Minor initially reassured King and the company’s auditors that it would not call on the bank loan, King said, but later did, in turn triggering the £20m loan note for repayment too.

It has also trademarked some of Corbin & King’s brands in Singapore against King’s wishes, according to two people close to King, while its offers to recapitalise the company came with strings attached that involved King giving up some control.

Minor said “there is great scope for expansion of Corbin & King into key international markets” and that it had proposed that King retain “customer-facing aspects” of the business while it managed the corporate side.

King, who has been fighting long Covid as well as disputes with the Wolseley’s landlord and company’s insurers, attempted this month to use a recently introduced legal moratorium to protect the business — a move Minor said was “unauthorised” and prompted it to file for administration.
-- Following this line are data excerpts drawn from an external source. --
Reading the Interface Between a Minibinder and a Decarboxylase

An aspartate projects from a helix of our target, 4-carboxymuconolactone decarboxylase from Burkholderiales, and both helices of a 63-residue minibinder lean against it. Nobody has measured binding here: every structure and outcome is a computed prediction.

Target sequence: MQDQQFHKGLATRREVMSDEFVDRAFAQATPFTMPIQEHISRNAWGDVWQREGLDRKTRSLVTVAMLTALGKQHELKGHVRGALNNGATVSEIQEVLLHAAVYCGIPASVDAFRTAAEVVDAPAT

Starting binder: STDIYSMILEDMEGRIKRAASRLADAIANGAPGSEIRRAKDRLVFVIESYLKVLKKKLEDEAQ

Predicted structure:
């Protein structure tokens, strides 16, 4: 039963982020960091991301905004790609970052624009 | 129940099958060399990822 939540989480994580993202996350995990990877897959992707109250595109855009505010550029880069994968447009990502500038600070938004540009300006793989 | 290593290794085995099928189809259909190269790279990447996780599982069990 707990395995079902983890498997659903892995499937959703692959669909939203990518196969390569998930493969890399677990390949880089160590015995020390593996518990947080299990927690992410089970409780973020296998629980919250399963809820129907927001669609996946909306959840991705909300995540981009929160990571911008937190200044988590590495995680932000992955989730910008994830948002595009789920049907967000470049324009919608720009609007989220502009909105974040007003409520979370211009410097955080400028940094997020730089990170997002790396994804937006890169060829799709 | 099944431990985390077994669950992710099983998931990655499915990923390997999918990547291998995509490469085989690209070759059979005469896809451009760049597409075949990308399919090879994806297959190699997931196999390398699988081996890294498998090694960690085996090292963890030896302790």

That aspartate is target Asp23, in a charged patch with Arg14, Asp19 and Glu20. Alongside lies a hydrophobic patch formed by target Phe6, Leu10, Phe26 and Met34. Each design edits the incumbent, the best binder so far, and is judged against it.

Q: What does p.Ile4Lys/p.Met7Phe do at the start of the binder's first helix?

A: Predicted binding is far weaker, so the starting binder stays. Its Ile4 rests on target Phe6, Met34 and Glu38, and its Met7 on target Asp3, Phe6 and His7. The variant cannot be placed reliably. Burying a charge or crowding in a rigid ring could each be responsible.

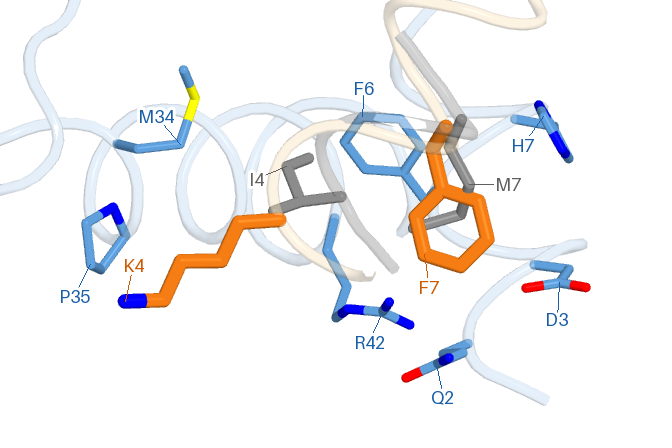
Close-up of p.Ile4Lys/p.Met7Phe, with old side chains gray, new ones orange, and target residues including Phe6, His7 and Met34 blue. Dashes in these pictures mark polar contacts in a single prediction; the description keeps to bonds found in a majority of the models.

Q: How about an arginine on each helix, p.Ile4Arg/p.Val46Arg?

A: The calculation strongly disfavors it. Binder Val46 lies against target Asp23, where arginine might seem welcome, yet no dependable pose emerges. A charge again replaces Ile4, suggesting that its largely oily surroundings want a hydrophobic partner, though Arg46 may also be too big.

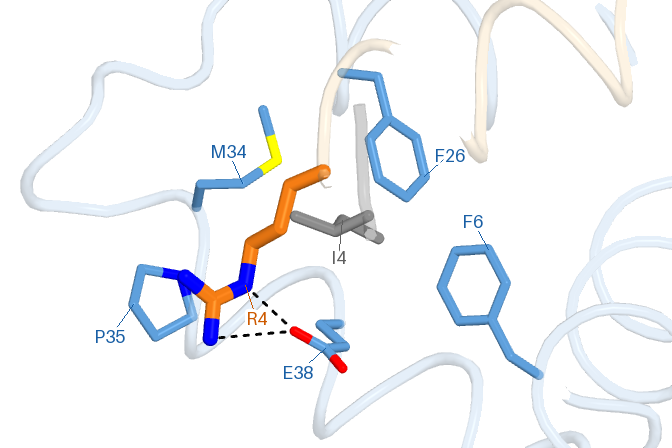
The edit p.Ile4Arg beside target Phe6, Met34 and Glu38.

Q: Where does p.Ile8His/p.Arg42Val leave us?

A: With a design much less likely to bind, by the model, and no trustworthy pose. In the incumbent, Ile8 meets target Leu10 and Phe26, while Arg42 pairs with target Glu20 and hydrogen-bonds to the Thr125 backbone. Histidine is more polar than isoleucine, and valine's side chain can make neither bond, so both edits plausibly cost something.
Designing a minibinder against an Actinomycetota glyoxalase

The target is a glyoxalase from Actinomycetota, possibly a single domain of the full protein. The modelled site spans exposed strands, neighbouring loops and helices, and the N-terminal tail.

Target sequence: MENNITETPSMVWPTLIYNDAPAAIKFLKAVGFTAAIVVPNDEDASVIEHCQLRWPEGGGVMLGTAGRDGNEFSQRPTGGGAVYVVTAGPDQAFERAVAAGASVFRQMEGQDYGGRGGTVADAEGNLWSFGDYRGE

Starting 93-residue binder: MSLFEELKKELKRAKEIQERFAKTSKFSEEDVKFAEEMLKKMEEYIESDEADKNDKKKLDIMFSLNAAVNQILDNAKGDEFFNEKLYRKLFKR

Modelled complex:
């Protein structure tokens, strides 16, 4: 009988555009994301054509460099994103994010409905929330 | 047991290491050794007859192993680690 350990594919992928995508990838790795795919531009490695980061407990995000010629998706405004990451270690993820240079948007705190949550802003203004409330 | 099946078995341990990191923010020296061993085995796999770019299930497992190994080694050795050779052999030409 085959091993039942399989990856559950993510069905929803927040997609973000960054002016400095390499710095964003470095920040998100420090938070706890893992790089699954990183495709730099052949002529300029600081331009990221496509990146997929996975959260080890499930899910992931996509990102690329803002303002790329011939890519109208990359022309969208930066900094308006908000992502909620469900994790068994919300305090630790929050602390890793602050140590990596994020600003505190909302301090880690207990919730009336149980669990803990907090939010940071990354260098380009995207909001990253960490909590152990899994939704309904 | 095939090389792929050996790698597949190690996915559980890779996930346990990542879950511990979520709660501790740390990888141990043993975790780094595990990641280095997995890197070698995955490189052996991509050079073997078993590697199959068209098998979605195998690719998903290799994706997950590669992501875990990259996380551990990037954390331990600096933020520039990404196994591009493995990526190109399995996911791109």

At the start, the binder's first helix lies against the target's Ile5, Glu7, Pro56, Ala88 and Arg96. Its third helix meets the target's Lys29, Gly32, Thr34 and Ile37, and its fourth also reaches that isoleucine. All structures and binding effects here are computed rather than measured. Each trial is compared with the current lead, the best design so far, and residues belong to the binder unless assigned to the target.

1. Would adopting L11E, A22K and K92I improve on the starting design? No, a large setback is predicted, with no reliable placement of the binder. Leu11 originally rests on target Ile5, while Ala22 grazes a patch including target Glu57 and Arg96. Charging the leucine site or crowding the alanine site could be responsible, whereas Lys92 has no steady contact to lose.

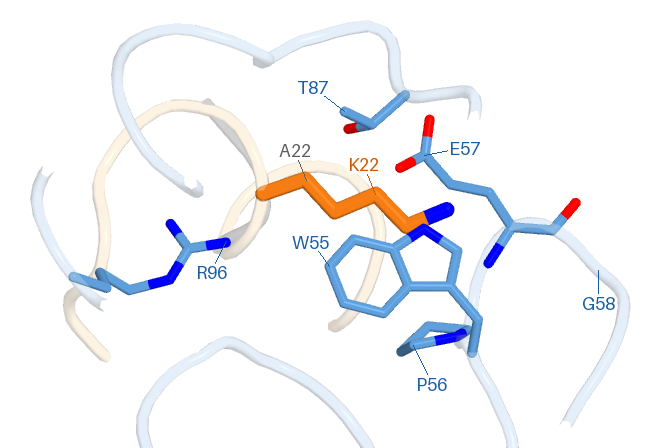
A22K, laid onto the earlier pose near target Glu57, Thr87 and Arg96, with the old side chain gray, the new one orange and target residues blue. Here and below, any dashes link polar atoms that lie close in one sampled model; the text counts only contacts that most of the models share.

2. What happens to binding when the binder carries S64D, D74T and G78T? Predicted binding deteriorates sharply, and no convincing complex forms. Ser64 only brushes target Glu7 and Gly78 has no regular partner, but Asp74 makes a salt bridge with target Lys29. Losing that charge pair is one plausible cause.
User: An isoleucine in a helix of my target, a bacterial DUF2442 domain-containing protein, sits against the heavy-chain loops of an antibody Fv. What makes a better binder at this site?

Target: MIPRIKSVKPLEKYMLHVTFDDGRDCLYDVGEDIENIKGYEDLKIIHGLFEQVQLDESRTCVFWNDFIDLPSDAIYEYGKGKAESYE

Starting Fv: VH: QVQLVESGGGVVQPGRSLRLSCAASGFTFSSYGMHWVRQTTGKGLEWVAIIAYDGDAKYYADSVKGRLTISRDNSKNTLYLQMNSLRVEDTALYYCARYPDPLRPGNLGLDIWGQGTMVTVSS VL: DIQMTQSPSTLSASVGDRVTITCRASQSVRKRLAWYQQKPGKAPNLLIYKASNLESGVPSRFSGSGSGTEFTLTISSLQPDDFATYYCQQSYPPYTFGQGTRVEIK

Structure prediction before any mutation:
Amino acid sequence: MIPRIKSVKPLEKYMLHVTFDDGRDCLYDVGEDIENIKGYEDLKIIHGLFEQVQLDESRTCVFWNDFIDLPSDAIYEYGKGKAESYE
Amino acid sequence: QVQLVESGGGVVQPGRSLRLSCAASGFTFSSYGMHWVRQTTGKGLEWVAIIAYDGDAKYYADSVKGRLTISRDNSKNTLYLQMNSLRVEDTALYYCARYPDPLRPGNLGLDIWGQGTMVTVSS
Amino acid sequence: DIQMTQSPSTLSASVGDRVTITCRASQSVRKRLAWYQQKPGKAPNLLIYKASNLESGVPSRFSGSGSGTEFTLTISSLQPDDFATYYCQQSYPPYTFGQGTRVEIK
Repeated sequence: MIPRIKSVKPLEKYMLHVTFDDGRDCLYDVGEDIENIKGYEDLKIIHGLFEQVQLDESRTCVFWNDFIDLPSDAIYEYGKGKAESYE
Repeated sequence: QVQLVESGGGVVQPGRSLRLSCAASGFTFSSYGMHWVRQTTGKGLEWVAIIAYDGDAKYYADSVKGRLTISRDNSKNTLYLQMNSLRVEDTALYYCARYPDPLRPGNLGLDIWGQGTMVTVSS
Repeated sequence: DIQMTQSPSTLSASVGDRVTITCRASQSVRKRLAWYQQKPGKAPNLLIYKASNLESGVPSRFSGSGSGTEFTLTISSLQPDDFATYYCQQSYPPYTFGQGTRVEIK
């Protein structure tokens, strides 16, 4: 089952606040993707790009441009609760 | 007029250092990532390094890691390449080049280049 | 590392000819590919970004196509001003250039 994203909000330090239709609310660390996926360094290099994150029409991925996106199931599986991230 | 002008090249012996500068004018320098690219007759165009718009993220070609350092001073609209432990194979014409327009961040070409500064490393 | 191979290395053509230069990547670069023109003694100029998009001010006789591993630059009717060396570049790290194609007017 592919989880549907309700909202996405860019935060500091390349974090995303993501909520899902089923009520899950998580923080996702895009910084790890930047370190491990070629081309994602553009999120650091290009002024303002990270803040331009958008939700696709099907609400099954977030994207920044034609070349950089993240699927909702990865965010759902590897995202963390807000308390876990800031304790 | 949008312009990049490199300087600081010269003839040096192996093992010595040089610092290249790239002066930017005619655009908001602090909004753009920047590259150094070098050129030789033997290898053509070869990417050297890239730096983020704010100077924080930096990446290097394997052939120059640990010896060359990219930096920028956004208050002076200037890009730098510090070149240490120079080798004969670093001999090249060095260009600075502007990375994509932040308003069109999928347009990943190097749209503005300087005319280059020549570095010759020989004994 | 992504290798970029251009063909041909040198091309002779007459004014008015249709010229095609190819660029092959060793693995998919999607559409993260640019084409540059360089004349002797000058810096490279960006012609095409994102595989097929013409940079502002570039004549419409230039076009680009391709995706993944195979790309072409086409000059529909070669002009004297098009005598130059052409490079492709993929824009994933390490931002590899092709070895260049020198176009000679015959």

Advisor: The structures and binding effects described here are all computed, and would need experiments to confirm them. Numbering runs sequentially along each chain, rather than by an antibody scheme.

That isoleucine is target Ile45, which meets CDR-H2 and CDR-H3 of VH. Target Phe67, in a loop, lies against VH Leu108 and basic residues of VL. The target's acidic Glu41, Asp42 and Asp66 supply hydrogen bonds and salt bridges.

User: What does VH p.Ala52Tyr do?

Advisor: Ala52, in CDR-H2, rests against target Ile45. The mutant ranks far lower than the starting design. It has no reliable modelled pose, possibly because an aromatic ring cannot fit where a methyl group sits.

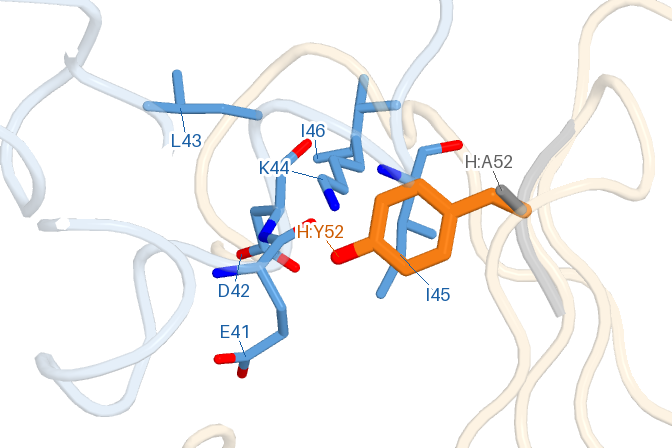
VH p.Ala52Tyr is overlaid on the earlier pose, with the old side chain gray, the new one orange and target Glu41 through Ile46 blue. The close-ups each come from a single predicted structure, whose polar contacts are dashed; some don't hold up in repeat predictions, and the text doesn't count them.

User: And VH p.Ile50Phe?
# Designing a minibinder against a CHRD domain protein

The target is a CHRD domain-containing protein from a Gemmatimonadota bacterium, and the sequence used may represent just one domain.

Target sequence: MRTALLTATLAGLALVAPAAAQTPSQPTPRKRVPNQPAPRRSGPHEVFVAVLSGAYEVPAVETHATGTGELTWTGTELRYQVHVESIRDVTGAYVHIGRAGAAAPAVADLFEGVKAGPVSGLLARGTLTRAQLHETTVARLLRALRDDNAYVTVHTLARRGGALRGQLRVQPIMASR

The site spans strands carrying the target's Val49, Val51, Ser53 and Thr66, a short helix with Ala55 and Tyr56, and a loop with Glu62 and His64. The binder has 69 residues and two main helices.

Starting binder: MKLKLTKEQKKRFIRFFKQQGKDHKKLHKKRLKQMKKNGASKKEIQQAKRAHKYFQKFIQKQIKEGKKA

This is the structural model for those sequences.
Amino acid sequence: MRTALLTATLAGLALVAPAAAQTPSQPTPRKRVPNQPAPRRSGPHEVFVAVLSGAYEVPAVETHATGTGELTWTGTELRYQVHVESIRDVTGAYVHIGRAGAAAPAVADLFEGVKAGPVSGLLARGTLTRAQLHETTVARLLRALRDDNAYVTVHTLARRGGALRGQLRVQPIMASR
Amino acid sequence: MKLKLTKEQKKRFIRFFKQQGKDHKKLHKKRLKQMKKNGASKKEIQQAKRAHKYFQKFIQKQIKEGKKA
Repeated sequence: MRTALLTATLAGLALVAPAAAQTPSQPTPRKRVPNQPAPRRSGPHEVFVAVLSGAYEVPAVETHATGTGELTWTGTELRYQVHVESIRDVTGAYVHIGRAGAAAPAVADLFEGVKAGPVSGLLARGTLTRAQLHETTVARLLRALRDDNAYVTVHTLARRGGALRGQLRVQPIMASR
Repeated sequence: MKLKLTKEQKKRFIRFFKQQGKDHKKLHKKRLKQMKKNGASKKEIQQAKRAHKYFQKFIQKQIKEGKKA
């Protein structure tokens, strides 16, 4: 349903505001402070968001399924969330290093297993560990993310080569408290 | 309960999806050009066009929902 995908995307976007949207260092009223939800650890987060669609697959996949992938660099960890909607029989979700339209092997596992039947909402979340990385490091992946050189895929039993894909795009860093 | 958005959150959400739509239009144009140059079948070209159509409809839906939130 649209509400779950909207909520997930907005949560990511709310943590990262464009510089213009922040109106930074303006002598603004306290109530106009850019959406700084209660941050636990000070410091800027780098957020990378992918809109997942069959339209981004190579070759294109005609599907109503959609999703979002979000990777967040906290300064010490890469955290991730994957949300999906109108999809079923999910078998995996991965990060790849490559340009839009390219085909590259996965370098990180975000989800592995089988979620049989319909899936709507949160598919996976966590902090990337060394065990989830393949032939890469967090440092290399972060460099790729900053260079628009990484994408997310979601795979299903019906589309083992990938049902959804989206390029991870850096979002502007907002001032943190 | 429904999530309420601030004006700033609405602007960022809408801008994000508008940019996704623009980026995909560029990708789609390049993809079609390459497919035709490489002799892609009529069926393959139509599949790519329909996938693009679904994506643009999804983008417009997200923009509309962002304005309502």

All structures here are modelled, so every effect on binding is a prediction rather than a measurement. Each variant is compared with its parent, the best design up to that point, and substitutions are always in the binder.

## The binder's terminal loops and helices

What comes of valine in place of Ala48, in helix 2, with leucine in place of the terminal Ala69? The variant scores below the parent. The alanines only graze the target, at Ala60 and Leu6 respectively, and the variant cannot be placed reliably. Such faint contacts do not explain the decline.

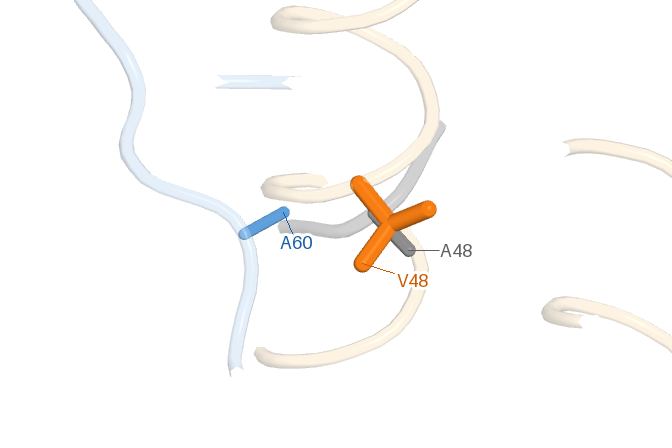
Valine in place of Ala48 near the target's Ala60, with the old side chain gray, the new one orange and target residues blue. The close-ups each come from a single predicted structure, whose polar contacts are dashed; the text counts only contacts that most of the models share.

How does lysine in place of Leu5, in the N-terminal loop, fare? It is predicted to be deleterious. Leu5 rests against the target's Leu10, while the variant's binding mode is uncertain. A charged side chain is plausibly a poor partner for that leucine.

The restaurateur has courted alternative backers, the US investment firm Knighthead, which recently helped the car rental firm Hertz avoid bankruptcy.

One person with knowledge of Knighthead’s strategy said the fund had offered several times to refinance Corbin & King’s debt over the past year but had been rejected. “You can’t put an asset like Jeremy has in a three star hotel,” the person said.

It is now for the administrators at FRP Advisory to oversee the restaurant group’s future. As principal creditor, Minor has the upper hand but could face having to pay more than the value of the debt to retain control of the company if there is competition to buy it.

Nick Jones, chief executive of Soho House, and a regular at Corbin & King’s restaurants said there would be “a queue” of interested parties: “It’s a great business but it would have to have Jeremy.”